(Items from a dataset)
■ ■ ■ ■ ■
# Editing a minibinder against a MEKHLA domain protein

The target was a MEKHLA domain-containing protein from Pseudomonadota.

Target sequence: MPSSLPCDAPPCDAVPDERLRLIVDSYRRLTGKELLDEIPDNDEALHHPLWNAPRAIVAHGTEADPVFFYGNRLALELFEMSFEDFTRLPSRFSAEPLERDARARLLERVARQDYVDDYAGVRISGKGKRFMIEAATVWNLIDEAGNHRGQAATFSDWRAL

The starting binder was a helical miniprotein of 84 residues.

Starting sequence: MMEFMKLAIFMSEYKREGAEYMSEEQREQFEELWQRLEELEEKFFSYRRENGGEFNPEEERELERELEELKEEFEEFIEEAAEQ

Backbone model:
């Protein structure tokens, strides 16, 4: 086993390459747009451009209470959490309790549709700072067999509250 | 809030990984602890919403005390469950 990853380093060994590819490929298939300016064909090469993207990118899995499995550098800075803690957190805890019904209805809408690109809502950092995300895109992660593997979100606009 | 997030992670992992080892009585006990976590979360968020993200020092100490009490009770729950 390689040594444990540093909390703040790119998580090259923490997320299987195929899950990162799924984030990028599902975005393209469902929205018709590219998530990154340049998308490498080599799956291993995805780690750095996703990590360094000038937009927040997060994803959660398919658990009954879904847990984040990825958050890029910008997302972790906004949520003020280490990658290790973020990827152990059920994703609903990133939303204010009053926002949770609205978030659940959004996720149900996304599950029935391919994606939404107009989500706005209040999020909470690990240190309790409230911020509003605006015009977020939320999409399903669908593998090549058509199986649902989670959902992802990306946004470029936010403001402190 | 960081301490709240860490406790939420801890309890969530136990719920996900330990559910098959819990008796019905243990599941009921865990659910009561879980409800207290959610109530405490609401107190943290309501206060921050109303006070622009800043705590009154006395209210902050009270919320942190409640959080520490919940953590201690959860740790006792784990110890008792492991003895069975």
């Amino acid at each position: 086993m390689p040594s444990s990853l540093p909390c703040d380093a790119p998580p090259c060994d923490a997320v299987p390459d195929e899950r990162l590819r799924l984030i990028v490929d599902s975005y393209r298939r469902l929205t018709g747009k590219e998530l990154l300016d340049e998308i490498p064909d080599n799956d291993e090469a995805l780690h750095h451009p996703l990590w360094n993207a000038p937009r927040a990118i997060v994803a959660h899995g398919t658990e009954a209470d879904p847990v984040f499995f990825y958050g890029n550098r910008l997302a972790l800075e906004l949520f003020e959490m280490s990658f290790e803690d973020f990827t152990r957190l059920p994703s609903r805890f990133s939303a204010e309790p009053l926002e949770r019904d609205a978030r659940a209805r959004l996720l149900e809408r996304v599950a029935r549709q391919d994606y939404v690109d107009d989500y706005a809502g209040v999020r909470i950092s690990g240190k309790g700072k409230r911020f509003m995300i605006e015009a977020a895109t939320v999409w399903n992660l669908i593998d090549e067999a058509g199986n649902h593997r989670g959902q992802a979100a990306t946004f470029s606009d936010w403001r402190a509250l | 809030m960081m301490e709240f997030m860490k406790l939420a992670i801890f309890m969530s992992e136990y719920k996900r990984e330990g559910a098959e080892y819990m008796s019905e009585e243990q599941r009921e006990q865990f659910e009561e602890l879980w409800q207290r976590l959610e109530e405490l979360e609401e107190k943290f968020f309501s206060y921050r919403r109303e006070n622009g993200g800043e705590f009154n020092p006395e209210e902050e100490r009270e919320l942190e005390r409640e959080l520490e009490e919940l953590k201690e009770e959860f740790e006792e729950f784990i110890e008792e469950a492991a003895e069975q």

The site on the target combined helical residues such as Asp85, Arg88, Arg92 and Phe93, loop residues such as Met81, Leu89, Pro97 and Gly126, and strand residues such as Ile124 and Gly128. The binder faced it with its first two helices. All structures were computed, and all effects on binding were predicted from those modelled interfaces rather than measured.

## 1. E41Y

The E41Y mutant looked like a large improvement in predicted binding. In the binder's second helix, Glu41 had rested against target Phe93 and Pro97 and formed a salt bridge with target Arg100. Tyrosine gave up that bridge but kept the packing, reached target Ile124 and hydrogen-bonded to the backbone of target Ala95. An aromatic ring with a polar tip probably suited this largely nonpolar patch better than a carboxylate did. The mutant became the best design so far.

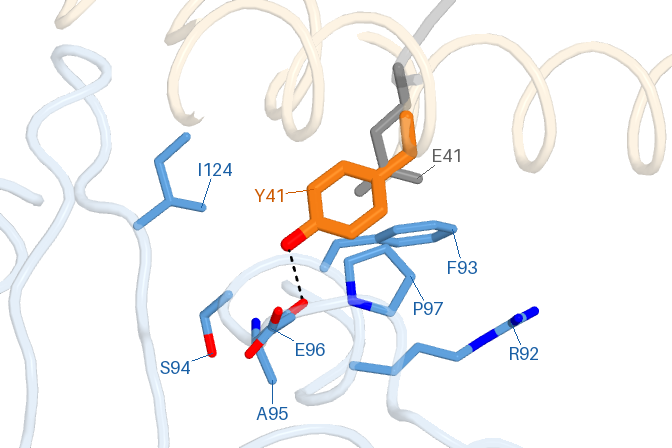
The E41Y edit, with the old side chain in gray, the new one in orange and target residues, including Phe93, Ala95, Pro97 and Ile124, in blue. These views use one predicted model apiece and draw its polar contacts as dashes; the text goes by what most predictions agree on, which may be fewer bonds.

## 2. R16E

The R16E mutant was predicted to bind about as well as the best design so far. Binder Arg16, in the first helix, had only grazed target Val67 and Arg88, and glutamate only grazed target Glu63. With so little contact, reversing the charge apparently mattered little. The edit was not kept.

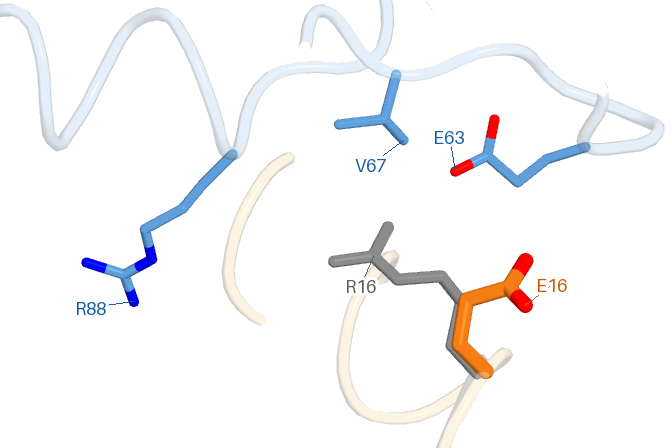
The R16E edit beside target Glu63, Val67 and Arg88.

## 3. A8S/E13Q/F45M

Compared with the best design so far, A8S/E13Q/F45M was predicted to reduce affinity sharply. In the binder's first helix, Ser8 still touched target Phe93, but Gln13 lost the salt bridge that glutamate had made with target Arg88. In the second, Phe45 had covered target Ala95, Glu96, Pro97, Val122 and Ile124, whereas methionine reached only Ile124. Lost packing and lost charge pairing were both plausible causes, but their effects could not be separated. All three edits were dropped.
■ ■ ■ ■ ■
The records above must be printed exactly, but the pictures they hold should be omitted.

# Editing a minibinder against a MEKHLA domain protein

The target was a MEKHLA domain-containing protein from Pseudomonadota.

Target sequence: MPSSLPCDAPPCDAVPDERLRLIVDSYRRLTGKELLDEIPDNDEALHHPLWNAPRAIVAHGTEADPVFFYGNRLALELFEMSFEDFTRLPSRFSAEPLERDARARLLERVARQDYVDDYAGVRISGKGKRFMIEAATVWNLIDEAGNHRGQAATFSDWRAL

The starting binder was a helical miniprotein of 84 residues.

Starting sequence: MMEFMKLAIFMSEYKREGAEYMSEEQREQFEELWQRLEELEEKFFSYRRENGGEFNPEEERELERELEELKEEFEEFIEEAAEQ

Backbone model:
């Protein structure tokens, strides 16, 4: 086993390459747009451009209470959490309790549709700072067999509250 | 809030990984602890919403005390469950 990853380093060994590819490929298939300016064909090469993207990118899995499995550098800075803690957190805890019904209805809408690109809502950092995300895109992660593997979100606009 | 997030992670992992080892009585006990976590979360968020993200020092100490009490009770729950 390689040594444990540093909390703040790119998580090259923490997320299987195929899950990162799924984030990028599902975005393209469902929205018709590219998530990154340049998308490498080599799956291993995805780690750095996703990590360094000038937009927040997060994803959660398919658990009954879904847990984040990825958050890029910008997302972790906004949520003020280490990658290790973020990827152990059920994703609903990133939303204010009053926002949770609205978030659940959004996720149900996304599950029935391919994606939404107009989500706005209040999020909470690990240190309790409230911020509003605006015009977020939320999409399903669908593998090549058509199986649902989670959902992802990306946004470029936010403001402190 | 960081301490709240860490406790939420801890309890969530136990719920996900330990559910098959819990008796019905243990599941009921865990659910009561879980409800207290959610109530405490609401107190943290309501206060921050109303006070622009800043705590009154006395209210902050009270919320942190409640959080520490919940953590201690959860740790006792784990110890008792492991003895069975």
């Amino acid at each position: 086993m390689p040594s444990s990853l540093p909390c703040d380093a790119p998580p090259c060994d923490a997320v299987p390459d195929e899950r990162l590819r799924l984030i990028v490929d599902s975005y393209r298939r469902l929205t018709g747009k590219e998530l990154l300016d340049e998308i490498p064909d080599n799956d291993e090469a995805l780690h750095h451009p996703l990590w360094n993207a000038p937009r927040a990118i997060v994803a959660h899995g398919t658990e009954a209470d879904p847990v984040f499995f990825y958050g890029n550098r910008l997302a972790l800075e906004l949520f003020e959490m280490s990658f290790e803690d973020f990827t152990r957190l059920p994703s609903r805890f990133s939303a204010e309790p009053l926002e949770r019904d609205a978030r659940a209805r959004l996720l149900e809408r996304v599950a029935r549709q391919d994606y939404v690109d107009d989500y706005a809502g209040v999020r909470i950092s690990g240190k309790g700072k409230r911020f509003m995300i605006e015009a977020a895109t939320v999409w399903n992660l669908i593998d090549e067999a058509g199986n649902h593997r989670g959902q992802a979100a990306t946004f470029s606009d936010w403001r402190a509250l | 809030m960081m301490e709240f997030m860490k406790l939420a992670i801890f309890m969530s992992e136990y719920k996900r990984e330990g559910a098959e080892y819990m008796s019905e009585e243990q599941r009921e006990q865990f659910e009561e602890l879980w409800q207290r976590l959610e109530e405490l979360e609401e107190k943290f968020f309501s206060y921050r919403r109303e006070n622009g993200g800043e705590f009154n020092p006395e209210e902050e100490r009270e919320l942190e005390r409640e959080l520490e009490e919940l953590k201690e009770e959860f740790e006792e729950f784990i110890e008792e469950a492991a003895e069975q």

The site on the target combined helical residues such as Asp85, Arg88, Arg92 and Phe93, loop residues such as Met81, Leu89, Pro97 and Gly126, and strand residues such as Ile124 and Gly128. The binder faced it with its first two helices. All structures were computed, and all effects on binding were predicted from those modelled interfaces rather than measured.

## 1. E41Y

The E41Y mutant looked like a large improvement in predicted binding. In the binder's second helix, Glu41 had rested against target Phe93 and Pro97 and formed a salt bridge with target Arg100. Tyrosine gave up that bridge but kept the packing, reached target Ile124 and hydrogen-bonded to the backbone of target Ala95. An aromatic ring with a polar tip probably suited this largely nonpolar patch better than a carboxylate did. The mutant became the best design so far.

The E41Y edit, with the old side chain in gray, the new one in orange and target residues, including Phe93, Ala95, Pro97 and Ile124, in blue. These views use one predicted model apiece and draw its polar contacts as dashes; the text goes by what most predictions agree on, which may be fewer bonds.

## 2. R16E

The R16E mutant was predicted to bind about as well as the best design so far. Binder Arg16, in the first helix, had only grazed target Val67 and Arg88, and glutamate only grazed target Glu63. With so little contact, reversing the charge apparently mattered little. The edit was not kept.

The R16E edit beside target Glu63, Val67 and Arg88.

## 3. A8S/E13Q/F45M

Compared with the best design so far, A8S/E13Q/F45M was predicted to reduce affinity sharply. In the binder's first helix, Ser8 still touched target Phe93, but Gln13 lost the salt bridge that glutamate had made with target Arg88. In the second, Phe45 had covered target Ala95, Glu96, Pro97, Val122 and Ile124, whereas methionine reached only Ile124. Lost packing and lost charge pairing were both plausible causes, but their effects could not be separated. All three edits were dropped.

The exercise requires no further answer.